#### What the task asks
Lines that include the word "arginine" should be copied from the listing that follows.

#### Record set
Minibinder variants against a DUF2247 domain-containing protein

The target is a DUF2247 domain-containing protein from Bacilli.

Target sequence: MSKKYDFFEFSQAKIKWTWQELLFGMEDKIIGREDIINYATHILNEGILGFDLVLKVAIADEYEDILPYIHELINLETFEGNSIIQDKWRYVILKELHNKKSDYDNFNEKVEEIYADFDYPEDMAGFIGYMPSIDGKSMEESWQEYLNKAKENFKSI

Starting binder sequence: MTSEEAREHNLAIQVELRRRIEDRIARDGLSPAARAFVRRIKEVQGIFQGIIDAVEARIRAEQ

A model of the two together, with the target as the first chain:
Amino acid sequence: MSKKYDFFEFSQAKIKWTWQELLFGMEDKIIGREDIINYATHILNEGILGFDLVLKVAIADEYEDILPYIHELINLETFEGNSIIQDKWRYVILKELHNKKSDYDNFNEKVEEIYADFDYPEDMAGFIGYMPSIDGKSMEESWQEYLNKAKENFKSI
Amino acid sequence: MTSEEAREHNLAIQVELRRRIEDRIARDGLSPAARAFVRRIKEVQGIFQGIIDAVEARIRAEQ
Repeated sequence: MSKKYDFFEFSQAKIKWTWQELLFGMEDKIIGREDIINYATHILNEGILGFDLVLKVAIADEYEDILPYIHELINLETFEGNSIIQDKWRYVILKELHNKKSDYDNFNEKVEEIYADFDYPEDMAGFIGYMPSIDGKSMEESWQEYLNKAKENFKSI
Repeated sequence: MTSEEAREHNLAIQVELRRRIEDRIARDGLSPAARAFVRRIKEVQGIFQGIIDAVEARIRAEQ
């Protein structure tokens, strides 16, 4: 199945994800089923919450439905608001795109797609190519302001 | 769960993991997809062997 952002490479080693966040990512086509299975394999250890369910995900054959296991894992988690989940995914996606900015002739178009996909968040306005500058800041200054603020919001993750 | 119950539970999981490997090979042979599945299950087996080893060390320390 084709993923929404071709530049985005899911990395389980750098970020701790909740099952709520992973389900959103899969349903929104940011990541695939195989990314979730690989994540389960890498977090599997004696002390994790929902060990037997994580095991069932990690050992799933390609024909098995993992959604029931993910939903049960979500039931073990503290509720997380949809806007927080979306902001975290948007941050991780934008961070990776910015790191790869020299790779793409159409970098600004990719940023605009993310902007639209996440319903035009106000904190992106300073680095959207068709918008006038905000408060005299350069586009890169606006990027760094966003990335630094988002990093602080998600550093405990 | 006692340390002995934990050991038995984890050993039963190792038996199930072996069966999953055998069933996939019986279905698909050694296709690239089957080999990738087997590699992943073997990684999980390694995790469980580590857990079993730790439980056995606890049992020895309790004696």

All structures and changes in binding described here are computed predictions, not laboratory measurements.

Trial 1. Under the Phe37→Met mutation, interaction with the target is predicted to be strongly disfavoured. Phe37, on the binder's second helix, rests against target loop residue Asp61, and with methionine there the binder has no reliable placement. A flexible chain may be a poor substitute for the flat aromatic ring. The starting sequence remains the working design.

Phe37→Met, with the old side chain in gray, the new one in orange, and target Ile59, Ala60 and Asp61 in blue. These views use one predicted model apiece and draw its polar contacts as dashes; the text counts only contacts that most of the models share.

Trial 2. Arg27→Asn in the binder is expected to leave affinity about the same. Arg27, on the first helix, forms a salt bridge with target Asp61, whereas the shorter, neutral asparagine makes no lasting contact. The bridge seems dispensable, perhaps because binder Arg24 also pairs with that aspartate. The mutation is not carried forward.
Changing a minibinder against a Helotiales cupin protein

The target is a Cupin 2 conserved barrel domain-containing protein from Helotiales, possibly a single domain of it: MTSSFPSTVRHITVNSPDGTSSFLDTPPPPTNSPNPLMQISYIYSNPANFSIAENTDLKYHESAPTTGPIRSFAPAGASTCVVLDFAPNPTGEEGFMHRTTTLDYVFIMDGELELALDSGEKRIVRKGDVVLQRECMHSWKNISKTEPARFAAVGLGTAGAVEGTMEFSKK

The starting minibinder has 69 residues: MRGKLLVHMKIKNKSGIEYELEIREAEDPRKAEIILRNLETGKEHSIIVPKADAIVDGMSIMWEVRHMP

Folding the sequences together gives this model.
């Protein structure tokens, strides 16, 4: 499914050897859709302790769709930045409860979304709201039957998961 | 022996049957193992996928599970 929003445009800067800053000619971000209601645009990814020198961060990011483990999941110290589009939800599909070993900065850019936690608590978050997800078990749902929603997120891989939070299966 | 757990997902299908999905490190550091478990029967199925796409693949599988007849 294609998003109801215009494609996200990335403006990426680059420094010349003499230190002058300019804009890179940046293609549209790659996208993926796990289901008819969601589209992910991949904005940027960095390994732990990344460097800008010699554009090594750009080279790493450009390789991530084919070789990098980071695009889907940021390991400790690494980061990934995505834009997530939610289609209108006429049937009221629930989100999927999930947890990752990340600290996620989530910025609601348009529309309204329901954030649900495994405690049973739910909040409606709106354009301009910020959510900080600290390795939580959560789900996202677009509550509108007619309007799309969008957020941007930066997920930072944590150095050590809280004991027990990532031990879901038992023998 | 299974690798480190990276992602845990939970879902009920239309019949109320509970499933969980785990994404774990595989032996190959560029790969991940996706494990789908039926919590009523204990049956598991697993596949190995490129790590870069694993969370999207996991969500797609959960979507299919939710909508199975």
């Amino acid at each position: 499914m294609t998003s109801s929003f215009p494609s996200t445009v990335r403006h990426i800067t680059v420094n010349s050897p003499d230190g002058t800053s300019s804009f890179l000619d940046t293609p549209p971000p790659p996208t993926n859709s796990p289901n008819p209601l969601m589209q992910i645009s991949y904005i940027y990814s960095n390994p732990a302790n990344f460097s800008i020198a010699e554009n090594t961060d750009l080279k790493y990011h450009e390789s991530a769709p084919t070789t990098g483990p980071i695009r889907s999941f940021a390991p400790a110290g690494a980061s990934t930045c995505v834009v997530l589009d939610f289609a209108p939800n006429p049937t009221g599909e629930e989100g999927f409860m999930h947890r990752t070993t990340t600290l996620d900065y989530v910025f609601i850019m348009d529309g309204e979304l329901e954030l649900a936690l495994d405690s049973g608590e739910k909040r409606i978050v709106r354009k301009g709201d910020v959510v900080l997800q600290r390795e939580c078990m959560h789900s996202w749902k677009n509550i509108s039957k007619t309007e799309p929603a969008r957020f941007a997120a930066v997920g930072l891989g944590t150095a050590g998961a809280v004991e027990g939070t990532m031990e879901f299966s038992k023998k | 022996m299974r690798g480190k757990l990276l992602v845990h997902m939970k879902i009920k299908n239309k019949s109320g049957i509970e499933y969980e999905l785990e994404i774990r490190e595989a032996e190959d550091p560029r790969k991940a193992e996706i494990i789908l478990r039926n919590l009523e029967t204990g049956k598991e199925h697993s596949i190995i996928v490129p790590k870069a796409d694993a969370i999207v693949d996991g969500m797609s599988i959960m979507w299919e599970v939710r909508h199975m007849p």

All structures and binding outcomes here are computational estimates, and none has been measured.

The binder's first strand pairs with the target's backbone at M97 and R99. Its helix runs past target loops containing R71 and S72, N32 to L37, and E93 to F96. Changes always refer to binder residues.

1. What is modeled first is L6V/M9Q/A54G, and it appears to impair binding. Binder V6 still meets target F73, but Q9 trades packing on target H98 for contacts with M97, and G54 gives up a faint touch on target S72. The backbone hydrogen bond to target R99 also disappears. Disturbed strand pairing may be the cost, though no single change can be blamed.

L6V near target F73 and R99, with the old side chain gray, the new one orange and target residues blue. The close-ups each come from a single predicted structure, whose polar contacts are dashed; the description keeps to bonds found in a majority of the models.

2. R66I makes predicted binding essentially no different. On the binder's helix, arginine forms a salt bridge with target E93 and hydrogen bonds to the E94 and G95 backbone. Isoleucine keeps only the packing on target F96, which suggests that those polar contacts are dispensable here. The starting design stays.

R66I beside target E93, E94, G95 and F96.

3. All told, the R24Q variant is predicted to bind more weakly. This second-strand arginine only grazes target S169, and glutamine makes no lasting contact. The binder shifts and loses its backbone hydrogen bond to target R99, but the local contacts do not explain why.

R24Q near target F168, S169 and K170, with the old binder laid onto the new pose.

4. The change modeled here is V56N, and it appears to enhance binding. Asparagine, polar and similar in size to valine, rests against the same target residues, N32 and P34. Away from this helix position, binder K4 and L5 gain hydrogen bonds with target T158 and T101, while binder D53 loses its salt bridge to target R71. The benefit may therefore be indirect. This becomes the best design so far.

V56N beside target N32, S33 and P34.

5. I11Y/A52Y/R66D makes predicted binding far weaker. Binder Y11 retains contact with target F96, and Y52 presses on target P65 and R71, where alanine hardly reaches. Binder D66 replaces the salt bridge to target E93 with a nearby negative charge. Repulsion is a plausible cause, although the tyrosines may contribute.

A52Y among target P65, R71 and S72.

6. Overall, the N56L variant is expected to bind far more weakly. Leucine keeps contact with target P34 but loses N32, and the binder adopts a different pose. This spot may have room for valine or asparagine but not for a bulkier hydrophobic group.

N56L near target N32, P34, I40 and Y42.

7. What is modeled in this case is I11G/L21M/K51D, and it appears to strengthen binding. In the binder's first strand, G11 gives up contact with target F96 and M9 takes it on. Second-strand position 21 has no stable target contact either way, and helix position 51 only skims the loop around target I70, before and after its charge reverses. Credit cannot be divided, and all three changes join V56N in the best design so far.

#### Your response
2. R66I makes predicted binding essentially no different. On the binder's helix, arginine forms a salt bridge with target E93 and hydrogen bonds to the E94 and G95 backbone. Isoleucine keeps only the packing on target F96, which suggests that those polar contacts are dispensable here. The starting design stays.
3. All told, the R24Q variant is predicted to bind more weakly. This second-strand arginine only grazes target S169, and glutamine makes no lasting contact. The binder shifts and loses its backbone hydrogen bond to target R99, but the local contacts do not explain why.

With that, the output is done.